* Material for this exercise
---
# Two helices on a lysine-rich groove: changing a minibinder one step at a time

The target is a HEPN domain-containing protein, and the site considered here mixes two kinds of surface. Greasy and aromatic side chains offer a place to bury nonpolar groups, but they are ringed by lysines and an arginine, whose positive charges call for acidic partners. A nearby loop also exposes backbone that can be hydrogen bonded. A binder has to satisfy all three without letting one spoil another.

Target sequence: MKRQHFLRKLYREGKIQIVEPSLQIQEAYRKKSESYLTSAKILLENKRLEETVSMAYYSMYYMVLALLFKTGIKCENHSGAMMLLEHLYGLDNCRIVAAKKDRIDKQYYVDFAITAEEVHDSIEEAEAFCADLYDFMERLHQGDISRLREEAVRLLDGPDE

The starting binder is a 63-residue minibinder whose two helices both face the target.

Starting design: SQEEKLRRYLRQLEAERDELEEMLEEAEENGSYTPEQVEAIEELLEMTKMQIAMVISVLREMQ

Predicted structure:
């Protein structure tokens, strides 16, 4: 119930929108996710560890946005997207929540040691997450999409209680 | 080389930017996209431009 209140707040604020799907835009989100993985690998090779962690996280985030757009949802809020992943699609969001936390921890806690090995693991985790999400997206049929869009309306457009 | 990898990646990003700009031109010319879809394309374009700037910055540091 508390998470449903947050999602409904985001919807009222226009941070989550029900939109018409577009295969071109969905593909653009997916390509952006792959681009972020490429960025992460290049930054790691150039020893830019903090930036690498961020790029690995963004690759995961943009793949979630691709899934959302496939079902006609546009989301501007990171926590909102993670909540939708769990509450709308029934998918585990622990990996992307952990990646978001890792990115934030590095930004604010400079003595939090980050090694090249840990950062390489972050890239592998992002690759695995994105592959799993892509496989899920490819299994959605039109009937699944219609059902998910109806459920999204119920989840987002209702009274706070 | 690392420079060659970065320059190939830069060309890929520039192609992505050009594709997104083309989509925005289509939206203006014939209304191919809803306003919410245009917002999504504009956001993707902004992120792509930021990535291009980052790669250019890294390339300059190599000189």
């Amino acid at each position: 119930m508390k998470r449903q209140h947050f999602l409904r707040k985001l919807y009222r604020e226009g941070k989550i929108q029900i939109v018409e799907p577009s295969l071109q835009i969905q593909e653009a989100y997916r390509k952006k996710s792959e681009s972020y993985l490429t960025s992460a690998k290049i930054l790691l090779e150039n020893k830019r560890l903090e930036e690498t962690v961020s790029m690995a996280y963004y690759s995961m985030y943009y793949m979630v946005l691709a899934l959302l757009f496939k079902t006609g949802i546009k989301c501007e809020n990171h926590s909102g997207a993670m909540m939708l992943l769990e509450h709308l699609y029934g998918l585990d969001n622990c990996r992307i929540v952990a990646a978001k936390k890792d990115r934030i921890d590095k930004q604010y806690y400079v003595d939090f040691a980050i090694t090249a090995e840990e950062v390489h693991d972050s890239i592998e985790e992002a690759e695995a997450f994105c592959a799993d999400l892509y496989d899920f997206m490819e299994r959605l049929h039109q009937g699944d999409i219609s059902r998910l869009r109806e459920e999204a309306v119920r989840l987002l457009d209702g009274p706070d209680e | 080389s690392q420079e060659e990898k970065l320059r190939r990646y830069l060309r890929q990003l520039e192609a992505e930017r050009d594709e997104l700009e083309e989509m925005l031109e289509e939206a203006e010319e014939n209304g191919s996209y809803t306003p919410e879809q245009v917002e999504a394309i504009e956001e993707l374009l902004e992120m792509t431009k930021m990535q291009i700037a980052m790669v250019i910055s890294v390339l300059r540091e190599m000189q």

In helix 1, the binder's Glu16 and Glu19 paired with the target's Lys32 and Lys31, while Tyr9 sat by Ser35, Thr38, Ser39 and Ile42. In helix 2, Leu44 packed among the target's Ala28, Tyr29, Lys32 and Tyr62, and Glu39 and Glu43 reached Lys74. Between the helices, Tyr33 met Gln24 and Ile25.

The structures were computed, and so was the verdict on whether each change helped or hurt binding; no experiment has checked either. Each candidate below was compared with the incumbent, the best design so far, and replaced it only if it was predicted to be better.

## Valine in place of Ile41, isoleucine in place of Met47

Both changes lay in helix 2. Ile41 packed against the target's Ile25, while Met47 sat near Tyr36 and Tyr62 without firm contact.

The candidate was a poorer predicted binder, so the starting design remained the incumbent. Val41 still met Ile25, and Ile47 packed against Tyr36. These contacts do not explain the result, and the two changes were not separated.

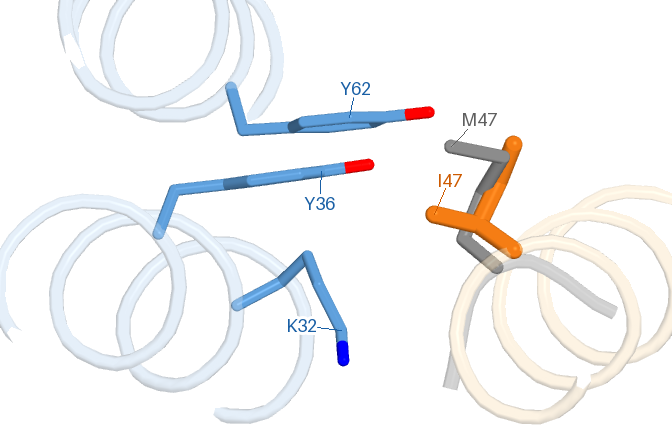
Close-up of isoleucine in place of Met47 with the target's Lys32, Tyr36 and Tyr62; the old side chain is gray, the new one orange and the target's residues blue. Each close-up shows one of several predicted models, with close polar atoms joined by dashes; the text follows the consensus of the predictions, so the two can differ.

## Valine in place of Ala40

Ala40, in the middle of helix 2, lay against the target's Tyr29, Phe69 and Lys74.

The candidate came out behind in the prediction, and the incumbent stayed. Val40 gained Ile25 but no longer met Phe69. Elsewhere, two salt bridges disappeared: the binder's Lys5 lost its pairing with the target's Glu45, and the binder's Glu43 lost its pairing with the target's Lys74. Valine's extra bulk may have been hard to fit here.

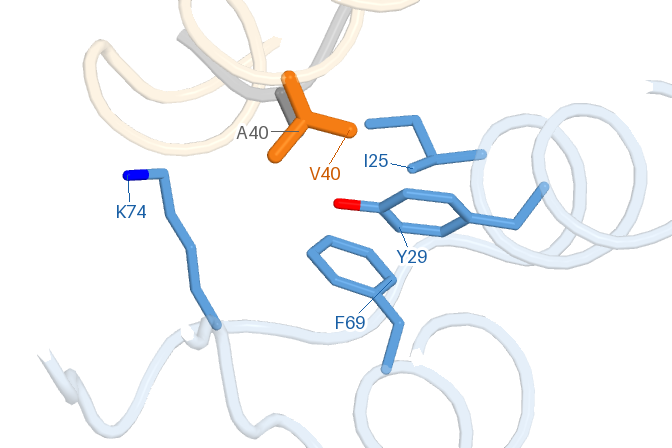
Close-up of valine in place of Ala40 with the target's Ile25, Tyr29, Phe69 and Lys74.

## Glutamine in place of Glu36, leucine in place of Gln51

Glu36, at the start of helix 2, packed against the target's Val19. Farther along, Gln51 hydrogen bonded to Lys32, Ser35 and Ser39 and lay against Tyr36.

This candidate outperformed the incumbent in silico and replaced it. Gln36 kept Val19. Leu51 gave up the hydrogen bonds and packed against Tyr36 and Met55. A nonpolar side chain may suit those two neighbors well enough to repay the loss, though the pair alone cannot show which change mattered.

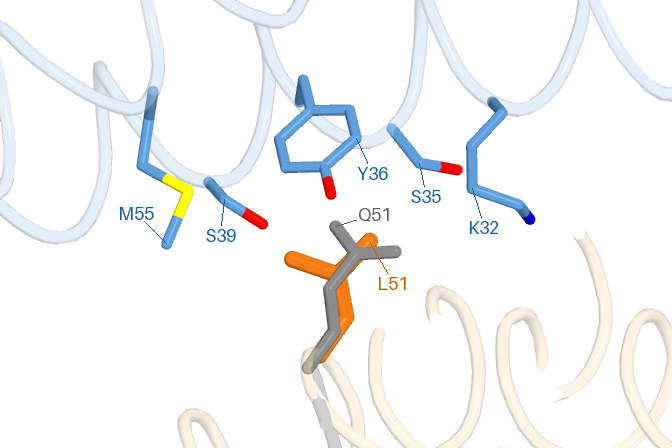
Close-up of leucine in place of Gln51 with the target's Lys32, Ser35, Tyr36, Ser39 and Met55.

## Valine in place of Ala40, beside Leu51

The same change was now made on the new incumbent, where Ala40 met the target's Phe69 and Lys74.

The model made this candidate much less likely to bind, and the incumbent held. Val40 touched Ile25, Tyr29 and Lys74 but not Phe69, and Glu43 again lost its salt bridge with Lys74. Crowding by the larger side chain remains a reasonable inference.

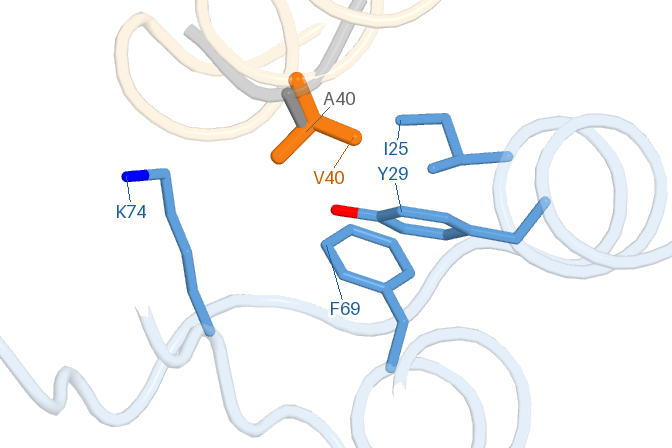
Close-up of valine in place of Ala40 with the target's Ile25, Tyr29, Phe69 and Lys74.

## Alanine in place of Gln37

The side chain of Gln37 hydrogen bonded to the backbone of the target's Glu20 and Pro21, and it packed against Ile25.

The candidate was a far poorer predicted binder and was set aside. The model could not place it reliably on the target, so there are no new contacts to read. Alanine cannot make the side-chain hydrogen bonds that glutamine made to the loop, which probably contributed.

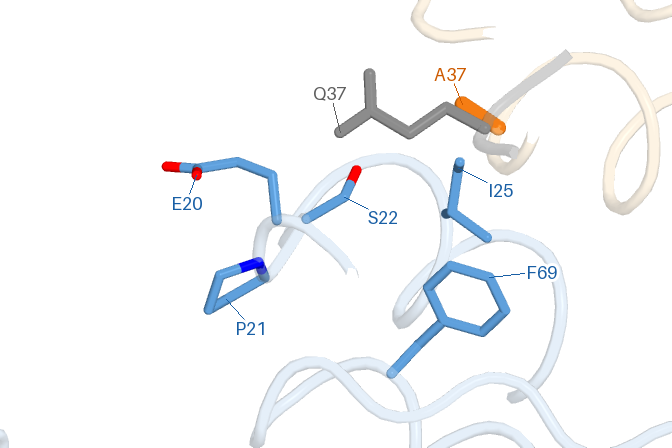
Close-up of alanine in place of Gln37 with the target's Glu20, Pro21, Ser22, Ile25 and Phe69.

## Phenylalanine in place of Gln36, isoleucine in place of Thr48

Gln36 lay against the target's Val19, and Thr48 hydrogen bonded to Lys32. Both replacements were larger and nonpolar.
---
* Description of the task
Note every line in the material with "candidate" and copy it.

* Exercise result
The structures were computed, and so was the verdict on whether each change helped or hurt binding; no experiment has checked either. Each candidate below was compared with the incumbent, the best design so far, and replaced it only if it was predicted to be better.
The candidate was a poorer predicted binder, so the starting design remained the incumbent. Val41 still met Ile25, and Ile47 packed against Tyr36. These contacts do not explain the result, and the two changes were not separated.
The candidate came out behind in the prediction, and the incumbent stayed. Val40 gained Ile25 but no longer met Phe69. Elsewhere, two salt bridges disappeared: the binder's Lys5 lost its pairing with the target's Glu45, and the binder's Glu43 lost its pairing with the target's Lys74. Valine's extra bulk may have been hard to fit here.
This candidate outperformed the incumbent in silico and replaced it. Gln36 kept Val19. Leu51 gave up the hydrogen bonds and packed against Tyr36 and Met55. A nonpolar side chain may suit those two neighbors well enough to repay the loss, though the pair alone cannot show which change mattered.
The model made this candidate much less likely to bind, and the incumbent held. Val40 touched Ile25, Tyr29 and Lys74 but not Phe69, and Glu43 again lost its salt bridge with Lys74. Crowding by the larger side chain remains a reasonable inference.
The candidate was a far poorer predicted binder and was set aside. The model could not place it reliably on the target, so there are no new contacts to read. Alanine cannot make the side-chain hydrogen bonds that glutamine made to the loop, which probably contributed.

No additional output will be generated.